Towards an "Agonistic" Big Society?
March 29th, 2011 02:49 PM

Change means movement. Movement means friction. Only in the frictionless vacuum of a nonexistent abstract world can movement or change occur without that abrasive friction of conflict. Saul Alinsky

Over the last few months public debate on the need for increased social action and active citizenship has burgeoned in the UK. A growing consensus is forming around the hope that in the future people will become more engaged, more giving, more willing and able to contribute to collective social life; and on the flip side, less individualistic and less apathetic. The RSAs recent publication, Civic Commons, captures the current mood well when they state;

“Current models for encouraging citizens to participate in civic life are geared around citizens influencing decision making or service delivery, rather than individually or collectively making change themselves.
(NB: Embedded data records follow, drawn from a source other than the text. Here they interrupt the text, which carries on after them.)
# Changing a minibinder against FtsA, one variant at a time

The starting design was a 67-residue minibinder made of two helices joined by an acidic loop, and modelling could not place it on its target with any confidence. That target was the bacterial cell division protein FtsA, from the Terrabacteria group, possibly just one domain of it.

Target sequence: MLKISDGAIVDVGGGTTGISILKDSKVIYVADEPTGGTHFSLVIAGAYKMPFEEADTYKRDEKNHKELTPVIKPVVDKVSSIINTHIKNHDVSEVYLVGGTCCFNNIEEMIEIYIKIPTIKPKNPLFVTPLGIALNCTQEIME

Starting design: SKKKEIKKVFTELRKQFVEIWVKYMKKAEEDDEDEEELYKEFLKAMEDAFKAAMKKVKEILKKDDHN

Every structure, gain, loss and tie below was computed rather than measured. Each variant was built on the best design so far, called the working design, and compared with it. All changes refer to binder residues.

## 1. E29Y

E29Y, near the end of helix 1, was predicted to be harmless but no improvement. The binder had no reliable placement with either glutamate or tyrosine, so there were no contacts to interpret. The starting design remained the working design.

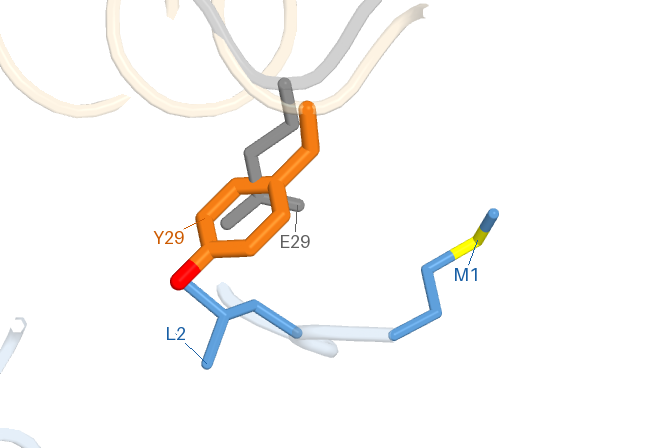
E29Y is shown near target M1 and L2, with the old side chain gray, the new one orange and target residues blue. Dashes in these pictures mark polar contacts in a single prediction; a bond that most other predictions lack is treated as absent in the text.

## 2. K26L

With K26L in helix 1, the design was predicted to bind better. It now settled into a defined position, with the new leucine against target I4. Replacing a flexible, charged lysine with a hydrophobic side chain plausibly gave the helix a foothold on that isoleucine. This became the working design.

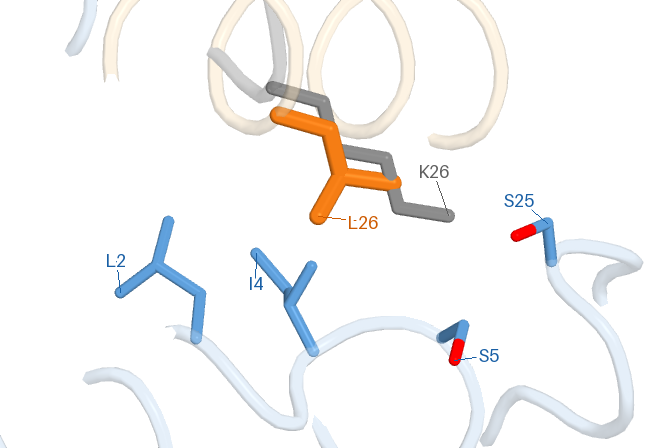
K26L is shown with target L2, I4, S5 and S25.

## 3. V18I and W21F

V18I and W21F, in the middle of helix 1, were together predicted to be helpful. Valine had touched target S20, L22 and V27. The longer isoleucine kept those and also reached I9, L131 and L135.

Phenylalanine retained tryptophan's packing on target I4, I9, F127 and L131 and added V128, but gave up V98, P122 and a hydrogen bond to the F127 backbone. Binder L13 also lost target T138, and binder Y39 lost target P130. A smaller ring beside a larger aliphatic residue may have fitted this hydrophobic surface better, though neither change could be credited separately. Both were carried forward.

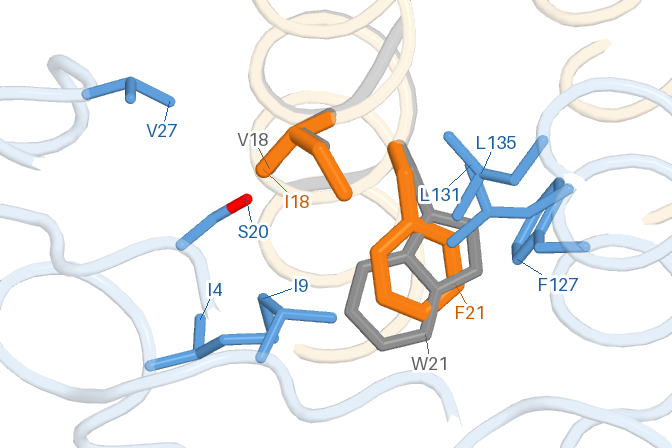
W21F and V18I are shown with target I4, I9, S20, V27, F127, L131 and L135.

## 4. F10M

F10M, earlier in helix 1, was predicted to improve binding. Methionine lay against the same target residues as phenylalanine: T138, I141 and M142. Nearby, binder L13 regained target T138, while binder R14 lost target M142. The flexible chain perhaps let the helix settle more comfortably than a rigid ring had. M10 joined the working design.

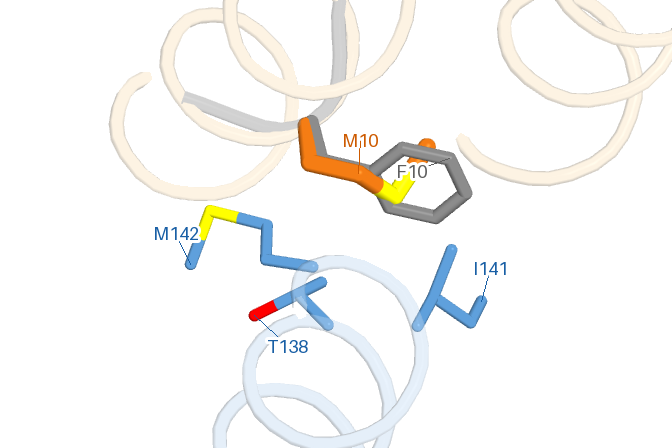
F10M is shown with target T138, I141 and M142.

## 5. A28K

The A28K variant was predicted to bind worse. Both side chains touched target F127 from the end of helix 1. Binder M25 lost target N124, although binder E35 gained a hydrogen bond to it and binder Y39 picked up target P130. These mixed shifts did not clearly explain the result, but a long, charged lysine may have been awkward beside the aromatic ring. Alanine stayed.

But this needs to change; participation must enable citizens to take action rather than just have conversations” (Norris, E and McLean, S, 2011: 3)

The idea that people should be helped to take action at local levels, to take ownership over local issues and solutions is certainly appealing, and in light of swingeing public sector cuts, perhaps expedient. Yet, even if we can all agree that a big (or good) society is desirable, and that we will only get there by increasing levels of social action and active citizenship, there are still important questions to be answered, or at least asked; what do we mean by social action? What counts as a contribution to community or society? What forms of active citizenship are we legitimising, and which are we marginalising? 

In practice it is well known that there is much wrong with the way that we do participation and how we enable people to act in the UK; spaces for participation are “too few and too exclusive”; an overly top-down culture is still pervasive, stifling innovation and creativity; a number of barriers still exist which dissuade disadvantaged people from getting involved; and, as noted above, participatory fora all too often become talk shops, frustrating people whilst not enabling citizens to take action. However, whilst these issues are clearly important, broadly speaking there is a more systemic problem with how social action and active citizenship are theorised and understood in the UK, let alone put into practice.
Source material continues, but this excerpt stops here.